竹心の魚族に乾杯

Have you ever seen mythos?
登場する団体名、河川名は実在のものとは一切関係ございません。

がま渓流弧空硬中硬530

2019年10月15日 21時37分18秒 | インプレ
今夜のお題は、私の一軍ロッド、がま渓流「弧空」硬中硬530です。

はい。廃盤アイテムです(予備パーツ確保済)。


じつは、硬調バージョンの実戦投入はこの2019年が初めてだったんです。

何が言いたいのかというと、2018年は釣りに行ってませんから、2017年以前の釣行記は「弧空」とあれば全て「弧空硬中硬」で釣ってるってことです。


思えばこの竿にはずいぶんお世話になりました。

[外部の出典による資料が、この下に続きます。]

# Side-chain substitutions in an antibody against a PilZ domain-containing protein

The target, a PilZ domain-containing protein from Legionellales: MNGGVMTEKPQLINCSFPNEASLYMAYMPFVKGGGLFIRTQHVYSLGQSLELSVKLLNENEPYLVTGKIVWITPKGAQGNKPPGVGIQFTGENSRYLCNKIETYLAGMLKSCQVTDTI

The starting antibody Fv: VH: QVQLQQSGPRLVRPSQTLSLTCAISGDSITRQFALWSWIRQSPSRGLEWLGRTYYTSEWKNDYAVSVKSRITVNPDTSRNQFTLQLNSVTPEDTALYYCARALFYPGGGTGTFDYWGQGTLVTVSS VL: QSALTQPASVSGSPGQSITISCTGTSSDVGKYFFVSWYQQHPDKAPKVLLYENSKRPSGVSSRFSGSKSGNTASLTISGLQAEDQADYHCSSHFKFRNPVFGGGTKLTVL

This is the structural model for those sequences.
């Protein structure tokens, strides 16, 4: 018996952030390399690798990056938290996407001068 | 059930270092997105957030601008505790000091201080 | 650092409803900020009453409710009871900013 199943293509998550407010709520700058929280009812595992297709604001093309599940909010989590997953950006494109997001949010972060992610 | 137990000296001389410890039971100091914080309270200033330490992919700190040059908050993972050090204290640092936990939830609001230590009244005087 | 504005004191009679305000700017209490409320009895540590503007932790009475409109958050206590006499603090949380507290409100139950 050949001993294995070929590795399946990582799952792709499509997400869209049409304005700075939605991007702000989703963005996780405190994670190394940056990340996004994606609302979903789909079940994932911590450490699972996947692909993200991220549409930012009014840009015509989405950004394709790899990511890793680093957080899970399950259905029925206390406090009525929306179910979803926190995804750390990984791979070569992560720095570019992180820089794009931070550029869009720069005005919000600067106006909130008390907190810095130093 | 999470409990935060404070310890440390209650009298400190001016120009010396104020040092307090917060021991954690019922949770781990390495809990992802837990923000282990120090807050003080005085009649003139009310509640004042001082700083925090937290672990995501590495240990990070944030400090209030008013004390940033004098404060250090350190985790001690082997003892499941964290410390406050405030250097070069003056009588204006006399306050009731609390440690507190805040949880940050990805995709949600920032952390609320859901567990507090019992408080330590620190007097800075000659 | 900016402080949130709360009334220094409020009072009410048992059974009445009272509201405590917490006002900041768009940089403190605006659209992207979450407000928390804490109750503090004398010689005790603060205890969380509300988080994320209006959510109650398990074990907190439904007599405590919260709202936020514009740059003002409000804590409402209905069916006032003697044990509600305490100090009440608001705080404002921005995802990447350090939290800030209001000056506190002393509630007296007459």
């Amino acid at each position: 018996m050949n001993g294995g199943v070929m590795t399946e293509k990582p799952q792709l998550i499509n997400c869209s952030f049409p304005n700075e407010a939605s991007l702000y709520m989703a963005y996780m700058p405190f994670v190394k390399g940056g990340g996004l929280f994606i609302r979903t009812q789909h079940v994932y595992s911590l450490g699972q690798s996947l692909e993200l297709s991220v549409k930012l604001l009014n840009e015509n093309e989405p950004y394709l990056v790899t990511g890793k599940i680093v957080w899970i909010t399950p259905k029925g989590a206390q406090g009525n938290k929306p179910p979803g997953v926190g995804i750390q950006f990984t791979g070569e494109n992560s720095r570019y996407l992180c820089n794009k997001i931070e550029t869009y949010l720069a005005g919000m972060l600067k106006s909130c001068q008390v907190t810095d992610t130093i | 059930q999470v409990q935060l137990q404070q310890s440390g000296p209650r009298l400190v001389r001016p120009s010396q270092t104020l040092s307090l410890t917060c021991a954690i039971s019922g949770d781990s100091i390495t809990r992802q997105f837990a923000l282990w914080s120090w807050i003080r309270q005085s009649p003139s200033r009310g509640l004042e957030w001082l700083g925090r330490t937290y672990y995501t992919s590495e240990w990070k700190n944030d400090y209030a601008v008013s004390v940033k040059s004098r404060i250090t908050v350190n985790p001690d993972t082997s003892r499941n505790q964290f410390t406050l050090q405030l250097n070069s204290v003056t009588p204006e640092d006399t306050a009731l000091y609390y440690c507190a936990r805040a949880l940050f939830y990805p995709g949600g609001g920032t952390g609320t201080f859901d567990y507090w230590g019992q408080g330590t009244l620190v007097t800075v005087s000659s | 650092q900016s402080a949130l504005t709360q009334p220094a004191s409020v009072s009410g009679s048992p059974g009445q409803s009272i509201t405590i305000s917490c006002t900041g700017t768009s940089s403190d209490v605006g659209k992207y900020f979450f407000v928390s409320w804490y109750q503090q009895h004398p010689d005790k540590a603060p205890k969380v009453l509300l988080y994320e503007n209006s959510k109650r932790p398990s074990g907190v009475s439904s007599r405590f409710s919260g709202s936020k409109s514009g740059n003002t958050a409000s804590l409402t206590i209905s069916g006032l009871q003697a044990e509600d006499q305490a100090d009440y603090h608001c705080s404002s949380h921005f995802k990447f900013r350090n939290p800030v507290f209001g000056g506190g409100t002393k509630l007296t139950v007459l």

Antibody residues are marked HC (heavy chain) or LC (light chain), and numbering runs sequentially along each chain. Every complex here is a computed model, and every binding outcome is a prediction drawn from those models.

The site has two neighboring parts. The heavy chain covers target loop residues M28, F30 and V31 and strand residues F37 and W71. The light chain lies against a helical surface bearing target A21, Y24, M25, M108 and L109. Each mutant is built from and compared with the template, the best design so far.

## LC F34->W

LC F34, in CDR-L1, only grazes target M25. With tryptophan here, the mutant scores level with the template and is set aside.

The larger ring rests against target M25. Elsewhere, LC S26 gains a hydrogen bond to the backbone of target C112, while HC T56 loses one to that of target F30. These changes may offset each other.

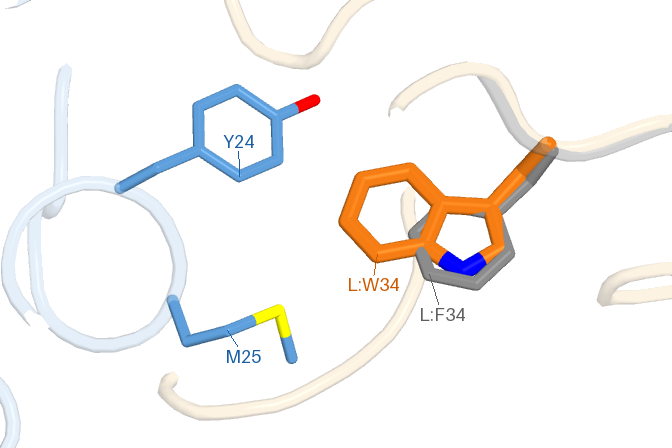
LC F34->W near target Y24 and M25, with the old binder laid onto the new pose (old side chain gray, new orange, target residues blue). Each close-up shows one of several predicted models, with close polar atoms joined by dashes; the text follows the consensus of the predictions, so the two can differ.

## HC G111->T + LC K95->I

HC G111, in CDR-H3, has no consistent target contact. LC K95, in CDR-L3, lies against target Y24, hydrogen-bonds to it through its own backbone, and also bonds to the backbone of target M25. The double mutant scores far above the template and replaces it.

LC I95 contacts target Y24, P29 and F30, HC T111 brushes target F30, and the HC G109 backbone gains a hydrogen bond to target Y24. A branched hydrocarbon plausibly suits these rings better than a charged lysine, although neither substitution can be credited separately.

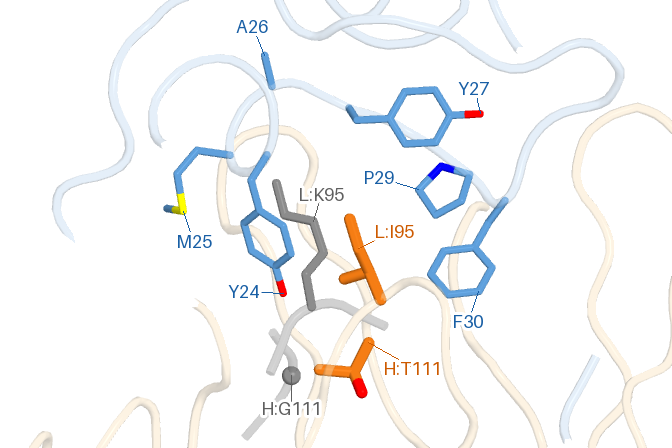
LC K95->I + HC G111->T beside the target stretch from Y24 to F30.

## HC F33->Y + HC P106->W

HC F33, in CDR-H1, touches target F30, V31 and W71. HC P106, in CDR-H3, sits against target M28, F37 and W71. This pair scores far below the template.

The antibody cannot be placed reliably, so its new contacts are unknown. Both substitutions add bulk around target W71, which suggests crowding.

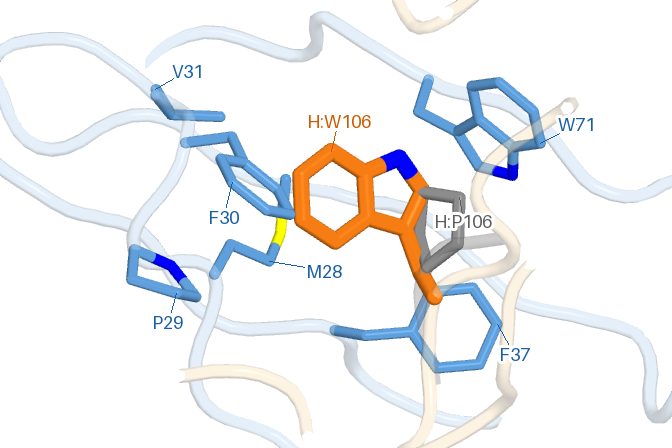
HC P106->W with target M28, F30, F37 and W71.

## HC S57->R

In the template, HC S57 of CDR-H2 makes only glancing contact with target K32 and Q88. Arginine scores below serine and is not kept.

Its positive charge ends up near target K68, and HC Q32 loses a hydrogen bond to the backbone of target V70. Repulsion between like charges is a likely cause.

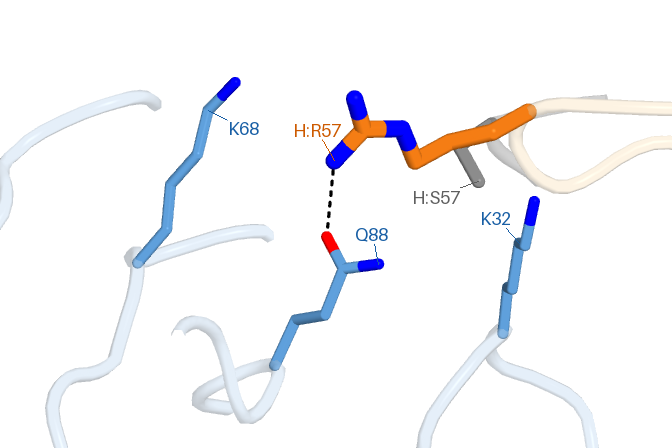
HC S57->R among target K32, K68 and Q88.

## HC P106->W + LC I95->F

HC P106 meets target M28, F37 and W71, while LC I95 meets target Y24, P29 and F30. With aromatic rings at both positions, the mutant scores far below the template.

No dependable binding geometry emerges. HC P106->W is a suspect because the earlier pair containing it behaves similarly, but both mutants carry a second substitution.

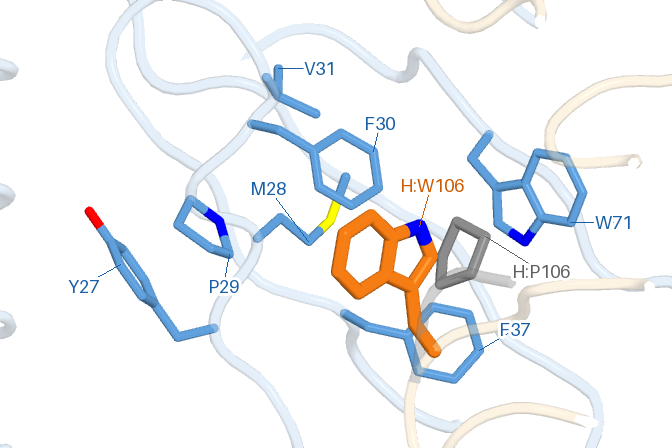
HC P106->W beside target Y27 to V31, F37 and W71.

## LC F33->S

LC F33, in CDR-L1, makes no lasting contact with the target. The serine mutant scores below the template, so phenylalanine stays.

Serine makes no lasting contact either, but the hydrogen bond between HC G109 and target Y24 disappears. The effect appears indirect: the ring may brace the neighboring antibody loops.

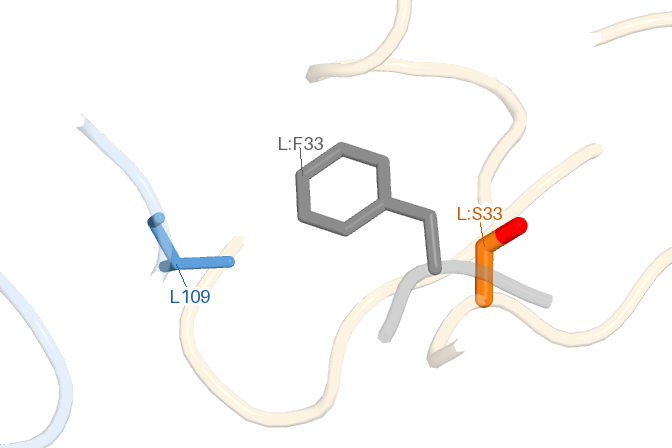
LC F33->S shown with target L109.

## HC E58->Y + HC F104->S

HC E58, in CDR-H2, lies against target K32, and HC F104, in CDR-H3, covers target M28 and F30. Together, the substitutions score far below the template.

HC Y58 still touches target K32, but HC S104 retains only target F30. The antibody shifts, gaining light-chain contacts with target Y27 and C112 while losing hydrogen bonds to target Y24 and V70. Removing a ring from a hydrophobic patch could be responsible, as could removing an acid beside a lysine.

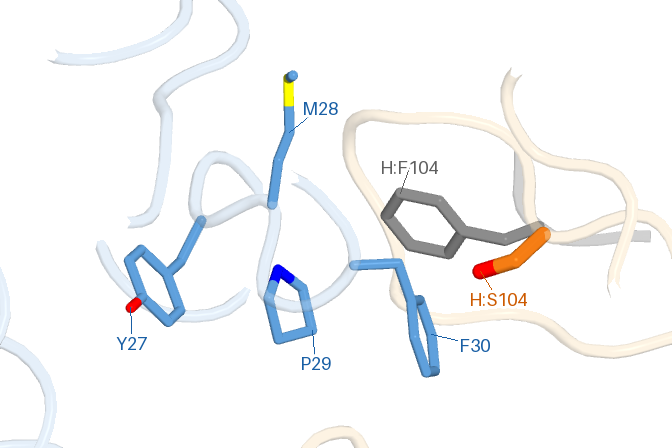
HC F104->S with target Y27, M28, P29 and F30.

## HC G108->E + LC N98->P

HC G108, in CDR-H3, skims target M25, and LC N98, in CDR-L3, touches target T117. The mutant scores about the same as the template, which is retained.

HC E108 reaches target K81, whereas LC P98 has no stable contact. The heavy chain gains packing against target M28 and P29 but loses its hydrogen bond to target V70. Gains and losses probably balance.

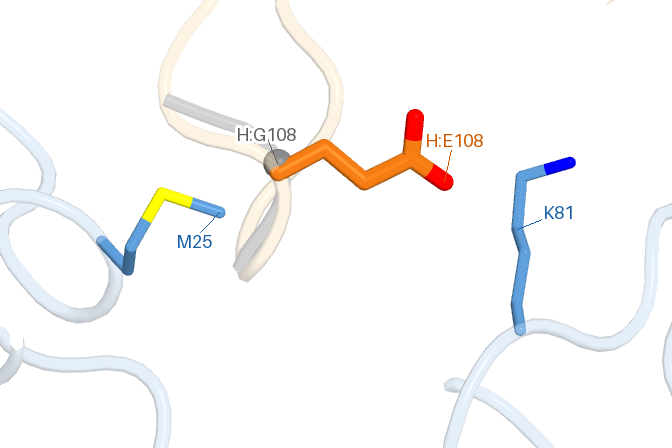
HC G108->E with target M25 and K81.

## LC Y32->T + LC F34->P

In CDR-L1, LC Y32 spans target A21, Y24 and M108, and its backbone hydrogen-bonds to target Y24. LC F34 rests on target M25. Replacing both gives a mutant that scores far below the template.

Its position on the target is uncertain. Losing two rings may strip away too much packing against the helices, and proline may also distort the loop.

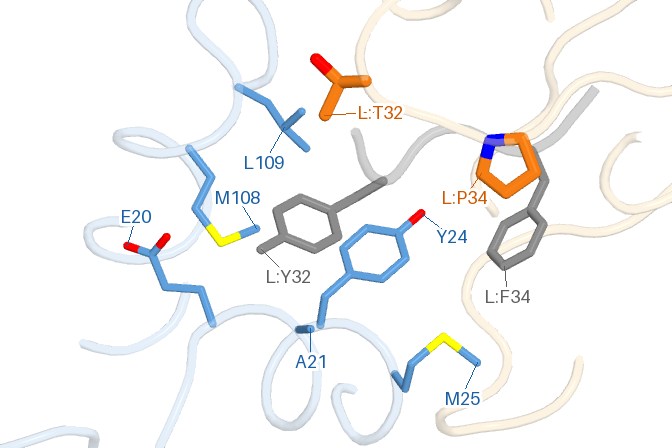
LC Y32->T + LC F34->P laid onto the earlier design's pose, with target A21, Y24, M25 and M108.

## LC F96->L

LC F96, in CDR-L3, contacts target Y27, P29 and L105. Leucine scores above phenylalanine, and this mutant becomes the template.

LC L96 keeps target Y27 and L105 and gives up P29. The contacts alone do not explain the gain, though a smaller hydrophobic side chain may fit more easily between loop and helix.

それまで掛けても逃げられていた魚がこの竿に替えてから急に獲れるようになって来たんです。急流の中で掛けた25cm級を0.15号の通しであと一歩のところまで追いつめた時は我ながら自信のようなものさえ(過信かな)覚えてしまいましたね。なんせ4.5mの穂先を詰めて4.3mで使用してましたから

時はまさに零釣法真っ盛りという時代。

仕舞寸54cmでコレですからね、探せば他にもっといい竿があるだろうと探し回りましたが結局見つかりませんでした(朱紋峰凌は別ね)。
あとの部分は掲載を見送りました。